The historic construction of the church was an alluring aspect of its lore. Wooden and stone incarnations of the church stood on this site; but fires and earthquakes had destroyed them since the 17th century. In 1881, Genero Palacios, a Spanish architect in the Philippines, advocated the use of an indestructible material to rebuild the church. After the Industrial Revolution, steel made the deal. The steel structure was prefabricated in Belgium which was then taken apart into eight sections and shipped separately to the Philippines. The pieces were reassembled in Manila like a steel Lego. The church was finally inaugurated in 1891, one of the few prefabricated all-steel churches in the world. A contested claim that Gustave Eiffel (of the eponymous Parisian tower fame) had a hand in the steel design further cemented the church’s legend.

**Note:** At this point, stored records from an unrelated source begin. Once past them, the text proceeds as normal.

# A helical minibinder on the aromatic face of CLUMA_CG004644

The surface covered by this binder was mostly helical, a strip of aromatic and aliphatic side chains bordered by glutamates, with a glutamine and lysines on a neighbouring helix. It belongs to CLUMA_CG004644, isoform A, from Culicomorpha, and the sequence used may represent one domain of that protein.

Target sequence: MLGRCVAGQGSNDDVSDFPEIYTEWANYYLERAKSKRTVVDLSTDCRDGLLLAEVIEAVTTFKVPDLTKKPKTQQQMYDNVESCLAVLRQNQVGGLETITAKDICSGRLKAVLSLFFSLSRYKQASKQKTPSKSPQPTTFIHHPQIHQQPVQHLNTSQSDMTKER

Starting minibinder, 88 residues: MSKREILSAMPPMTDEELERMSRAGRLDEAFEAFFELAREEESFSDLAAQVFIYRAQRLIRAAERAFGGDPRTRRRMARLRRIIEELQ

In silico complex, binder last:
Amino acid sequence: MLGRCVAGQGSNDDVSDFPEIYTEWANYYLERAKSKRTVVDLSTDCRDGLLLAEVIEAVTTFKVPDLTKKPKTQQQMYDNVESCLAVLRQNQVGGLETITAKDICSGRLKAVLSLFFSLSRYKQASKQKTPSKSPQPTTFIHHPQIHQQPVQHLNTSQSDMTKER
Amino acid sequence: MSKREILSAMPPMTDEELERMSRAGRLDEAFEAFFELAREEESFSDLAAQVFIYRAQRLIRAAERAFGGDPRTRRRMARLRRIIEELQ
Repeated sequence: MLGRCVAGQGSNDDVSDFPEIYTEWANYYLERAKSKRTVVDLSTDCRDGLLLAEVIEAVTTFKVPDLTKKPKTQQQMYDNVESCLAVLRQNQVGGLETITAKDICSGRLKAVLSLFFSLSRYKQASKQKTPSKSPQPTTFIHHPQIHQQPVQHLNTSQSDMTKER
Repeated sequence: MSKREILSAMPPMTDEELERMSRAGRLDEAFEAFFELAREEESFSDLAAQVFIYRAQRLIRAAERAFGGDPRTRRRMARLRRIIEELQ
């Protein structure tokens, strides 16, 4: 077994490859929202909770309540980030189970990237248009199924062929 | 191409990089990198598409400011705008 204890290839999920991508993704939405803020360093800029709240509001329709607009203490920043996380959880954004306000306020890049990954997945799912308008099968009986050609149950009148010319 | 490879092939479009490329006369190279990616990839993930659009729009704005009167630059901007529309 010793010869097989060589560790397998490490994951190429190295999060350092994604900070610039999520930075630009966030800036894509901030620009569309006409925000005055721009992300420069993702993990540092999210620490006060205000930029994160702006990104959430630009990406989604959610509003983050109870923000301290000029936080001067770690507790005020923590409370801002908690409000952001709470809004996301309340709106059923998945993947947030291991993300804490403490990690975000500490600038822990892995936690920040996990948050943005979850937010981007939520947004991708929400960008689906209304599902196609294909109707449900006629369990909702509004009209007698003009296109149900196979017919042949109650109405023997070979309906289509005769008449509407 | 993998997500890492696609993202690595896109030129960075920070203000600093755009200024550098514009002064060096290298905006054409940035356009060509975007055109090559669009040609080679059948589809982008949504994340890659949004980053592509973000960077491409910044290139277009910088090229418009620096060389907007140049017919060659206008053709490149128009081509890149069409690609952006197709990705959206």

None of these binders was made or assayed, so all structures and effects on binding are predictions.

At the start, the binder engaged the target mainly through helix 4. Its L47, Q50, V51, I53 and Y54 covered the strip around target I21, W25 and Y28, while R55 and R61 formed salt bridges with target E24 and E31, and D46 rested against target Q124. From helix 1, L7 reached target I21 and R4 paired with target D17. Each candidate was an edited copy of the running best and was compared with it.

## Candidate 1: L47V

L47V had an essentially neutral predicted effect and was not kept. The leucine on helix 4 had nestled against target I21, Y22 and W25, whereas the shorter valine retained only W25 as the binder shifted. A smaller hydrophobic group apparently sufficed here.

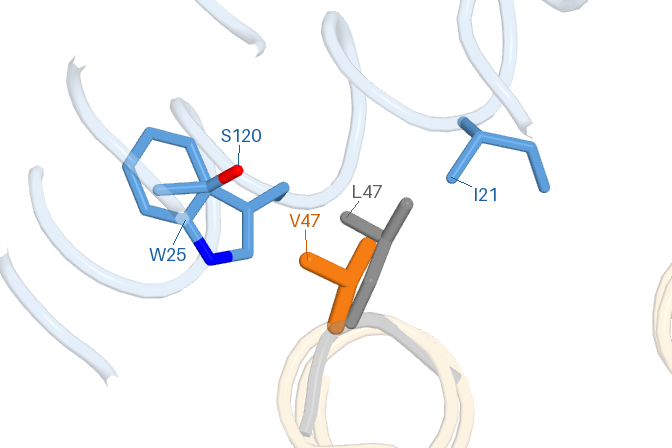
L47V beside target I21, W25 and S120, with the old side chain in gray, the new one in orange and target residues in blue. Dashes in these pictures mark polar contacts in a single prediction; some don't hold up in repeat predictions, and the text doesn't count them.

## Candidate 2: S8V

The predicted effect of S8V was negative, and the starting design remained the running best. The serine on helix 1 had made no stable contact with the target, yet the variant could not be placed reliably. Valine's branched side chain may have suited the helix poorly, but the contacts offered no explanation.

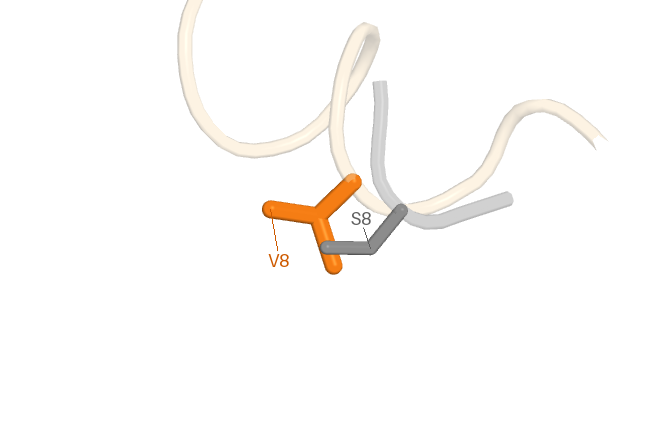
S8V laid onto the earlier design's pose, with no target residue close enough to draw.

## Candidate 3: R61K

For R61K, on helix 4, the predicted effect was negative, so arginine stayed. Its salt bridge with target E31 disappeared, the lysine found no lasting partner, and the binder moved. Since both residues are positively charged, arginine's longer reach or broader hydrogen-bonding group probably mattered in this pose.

Steel, it turned out, was not as foolproof as Palacios had hoped. It may have worked out fine in Europe, but not quite in a humid tropical island drenched in almost thrice the amount of annual rainfall. Rainwater and humidity proved to be persistently corrosive forces.
Architectural conservator Tina Paterno explained that water had been seeping into the steel structure. With a laser pointer, she highlighted several holes on the walls and columns. The 120-year-old basilica was rusting away, despite previous restoration efforts. Water had gnawed its steely skeleton.
Along with several government agencies and private organizations that had campaigned to save San Sebastian Church, the public was enjoined in this undertaking. This was the advocacy of Illuminati – not the heretical secret society. Illuminati Travel and Tours, co-founded by aspiring church historian Joel Aldor, focused on heritage tours that would train the spotlight on the country’s rich cultural heritage and imbue Filipinos with a sense of history in the hopes that they would take an active role in the preservation of their historical heritage. San Sebastian Church, the steely damsel in distress, was an auspicious venue to launch the company.
People went to church to seek salvation. It was time to return the favor. This church, as with other colonial churches in the country, sought people for its salvation. People’s love for heritage could save many of our dwindling historical treasures.
The church tour ended in a climactic climb up one of the twin steeples. The voluminous clouds seemed within reach, threatening to burst into a downpour, creating an atmospheric sense to this dramatic tour.
The up-close-and-personal view of the bell and the spire of the opposite steeple was the highlight. I imagined that San Sebastian Church was ringing and reaching up to heaven in a desperate prayer for salvation. The view from this vantage point had seen the changes in Manila’s skyline. May it remain stable and solid through the centuries and continue to bear witness to the changing times.